The person thought what you sent was stupid and annoying. They’re mad at you or just not interested in you.
What’s the BEST explanation for this?
They LOVED what you sent but for some reason didn’t reply. They may or may not remember to mention to you how much they loved what you sent.
What’s the MOST REALISTIC / LIKELY explanation?
There are so many possibilities that are not personal to you or not catastrophic.
e.g.
– Person was busy when your email arrived. Planned to get back to it but didn’t. Their forgetting is not a reflection of them not liking you / valuing you.
– One of the ways the person keeps their life simple is not opening links sent in emails.
– Person wasn’t as excited about what you sent as you are. But they still like you, are still interested in hearing from you.
Cognitive Behavioral Therapy Technique Example 2
Situation: You have a performance review coming up at work.
Ask yourself
What’s the WORST that could happen?
Your boss brings up a problem that that they view as something significant. You were not aware of that particular issue being something they have been unhappy about so its an unpleasant surprise. You feel embarrassed that your boss has a complaint about an aspect of your work behavior.

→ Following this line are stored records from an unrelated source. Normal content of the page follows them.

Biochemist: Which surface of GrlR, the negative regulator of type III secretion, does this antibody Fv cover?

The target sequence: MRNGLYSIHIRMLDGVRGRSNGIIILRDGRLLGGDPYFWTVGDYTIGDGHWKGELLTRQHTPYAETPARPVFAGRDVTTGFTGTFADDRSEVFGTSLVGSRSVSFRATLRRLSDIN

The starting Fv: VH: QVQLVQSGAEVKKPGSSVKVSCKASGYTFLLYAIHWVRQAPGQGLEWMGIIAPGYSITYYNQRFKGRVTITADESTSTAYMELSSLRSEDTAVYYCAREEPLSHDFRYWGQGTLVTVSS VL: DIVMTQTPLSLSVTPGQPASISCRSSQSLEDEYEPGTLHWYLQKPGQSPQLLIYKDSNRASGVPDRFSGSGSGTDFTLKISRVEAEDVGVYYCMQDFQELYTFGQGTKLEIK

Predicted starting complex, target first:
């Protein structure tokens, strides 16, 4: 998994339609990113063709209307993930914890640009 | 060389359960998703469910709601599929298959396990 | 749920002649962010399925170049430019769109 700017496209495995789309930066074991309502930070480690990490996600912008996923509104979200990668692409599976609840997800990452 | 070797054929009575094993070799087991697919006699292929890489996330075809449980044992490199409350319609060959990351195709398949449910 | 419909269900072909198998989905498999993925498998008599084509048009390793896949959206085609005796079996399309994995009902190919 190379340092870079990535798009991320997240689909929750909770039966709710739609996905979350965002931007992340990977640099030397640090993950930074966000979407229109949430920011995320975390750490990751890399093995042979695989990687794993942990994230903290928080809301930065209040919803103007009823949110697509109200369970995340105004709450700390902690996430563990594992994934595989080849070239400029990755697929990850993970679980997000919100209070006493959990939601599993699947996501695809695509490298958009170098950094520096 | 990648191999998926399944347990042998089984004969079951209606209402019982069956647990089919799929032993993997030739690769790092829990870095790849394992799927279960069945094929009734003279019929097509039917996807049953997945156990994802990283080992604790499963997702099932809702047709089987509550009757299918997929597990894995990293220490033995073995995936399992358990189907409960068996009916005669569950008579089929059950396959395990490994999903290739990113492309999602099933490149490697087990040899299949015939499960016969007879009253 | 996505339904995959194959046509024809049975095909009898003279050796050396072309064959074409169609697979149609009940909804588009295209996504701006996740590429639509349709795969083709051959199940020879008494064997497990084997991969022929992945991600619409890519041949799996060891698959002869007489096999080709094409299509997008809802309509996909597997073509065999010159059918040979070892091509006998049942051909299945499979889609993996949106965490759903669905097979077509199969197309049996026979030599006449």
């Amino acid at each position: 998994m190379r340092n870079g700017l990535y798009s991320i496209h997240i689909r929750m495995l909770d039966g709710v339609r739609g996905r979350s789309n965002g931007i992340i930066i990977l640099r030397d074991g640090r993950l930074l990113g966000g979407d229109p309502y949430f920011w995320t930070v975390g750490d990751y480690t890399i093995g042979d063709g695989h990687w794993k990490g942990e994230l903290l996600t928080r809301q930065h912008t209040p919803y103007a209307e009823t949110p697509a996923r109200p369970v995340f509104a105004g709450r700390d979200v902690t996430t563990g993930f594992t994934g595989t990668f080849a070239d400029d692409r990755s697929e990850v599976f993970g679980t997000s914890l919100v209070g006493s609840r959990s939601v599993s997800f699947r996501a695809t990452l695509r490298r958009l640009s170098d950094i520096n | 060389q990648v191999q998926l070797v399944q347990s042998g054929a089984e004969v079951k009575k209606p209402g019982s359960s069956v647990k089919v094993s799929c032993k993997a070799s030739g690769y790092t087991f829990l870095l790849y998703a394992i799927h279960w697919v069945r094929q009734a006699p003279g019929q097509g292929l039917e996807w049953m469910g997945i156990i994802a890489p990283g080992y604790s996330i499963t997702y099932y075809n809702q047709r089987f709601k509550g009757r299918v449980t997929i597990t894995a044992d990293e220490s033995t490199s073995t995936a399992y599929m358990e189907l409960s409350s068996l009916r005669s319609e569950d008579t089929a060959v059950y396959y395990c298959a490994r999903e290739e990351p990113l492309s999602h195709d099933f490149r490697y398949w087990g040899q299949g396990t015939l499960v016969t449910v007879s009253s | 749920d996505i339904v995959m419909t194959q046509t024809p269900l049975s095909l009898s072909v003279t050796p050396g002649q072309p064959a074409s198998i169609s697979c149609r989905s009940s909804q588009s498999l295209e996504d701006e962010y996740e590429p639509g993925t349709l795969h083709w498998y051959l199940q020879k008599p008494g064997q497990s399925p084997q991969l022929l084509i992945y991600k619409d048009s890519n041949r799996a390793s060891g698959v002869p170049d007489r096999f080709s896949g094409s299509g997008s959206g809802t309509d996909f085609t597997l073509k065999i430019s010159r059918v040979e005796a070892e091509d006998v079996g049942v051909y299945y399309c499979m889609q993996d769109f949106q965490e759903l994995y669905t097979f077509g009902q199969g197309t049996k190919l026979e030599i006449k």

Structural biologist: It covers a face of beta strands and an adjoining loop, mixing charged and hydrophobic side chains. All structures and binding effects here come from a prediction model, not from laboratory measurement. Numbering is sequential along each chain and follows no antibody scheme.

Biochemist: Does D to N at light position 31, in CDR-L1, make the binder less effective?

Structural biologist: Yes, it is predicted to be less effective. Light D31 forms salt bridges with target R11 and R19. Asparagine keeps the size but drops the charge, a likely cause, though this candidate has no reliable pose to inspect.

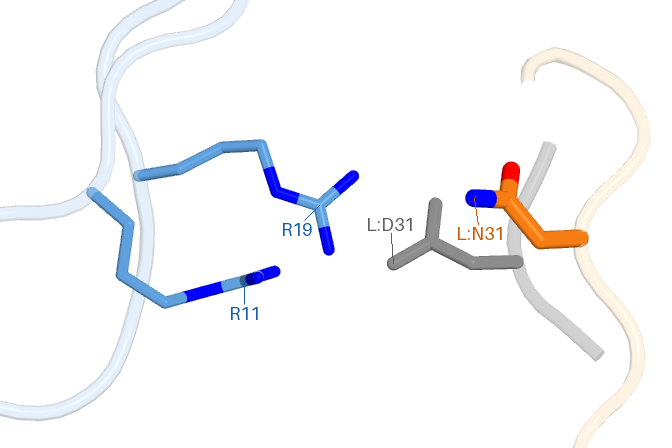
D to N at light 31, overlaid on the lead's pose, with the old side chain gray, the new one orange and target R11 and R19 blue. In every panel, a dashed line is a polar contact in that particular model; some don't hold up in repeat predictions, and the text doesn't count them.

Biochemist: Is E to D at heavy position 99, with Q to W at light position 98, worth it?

What’s the BEST that could happen?
Overall your boss is very happy. But, you also learn some things from the review. You’re given some suggestions that you can act on. You are hoping to get promoted in the next few years and the info you got in the review will help you make some simple changes that will help you reach that goal. You can see that knowing this info is advantageous to you compared to not knowing.
What’s Most Realistic/Likely?
Your boss is happy overall. She brings up a few points where you could improve, but they’re things you’re already aware that you could be doing better (e.g. you’re sometimes late completing paper work). Its a bit of a waste of time but not an attack on you.
Cognitive Behavioral Therapy Technique Example 3
Situation: You’re going to a black tie dinner where you don’t expect to know anyone.
You’re feeling anxious.
Ask yourself
“What’s the worst that could happen?”
You try to chat to people but they don’t seem very interested in chatting back. You frequently find yourself standing or sitting by yourself. You feel lonely and awkward.
“What’s the best that could happen?”
You have some good conversations with the people seated at your table. You have more fun than you expected. You’re surprised by how much you enjoy being glammed up for the night.
“What’s the most realistic/likely thing to happen?”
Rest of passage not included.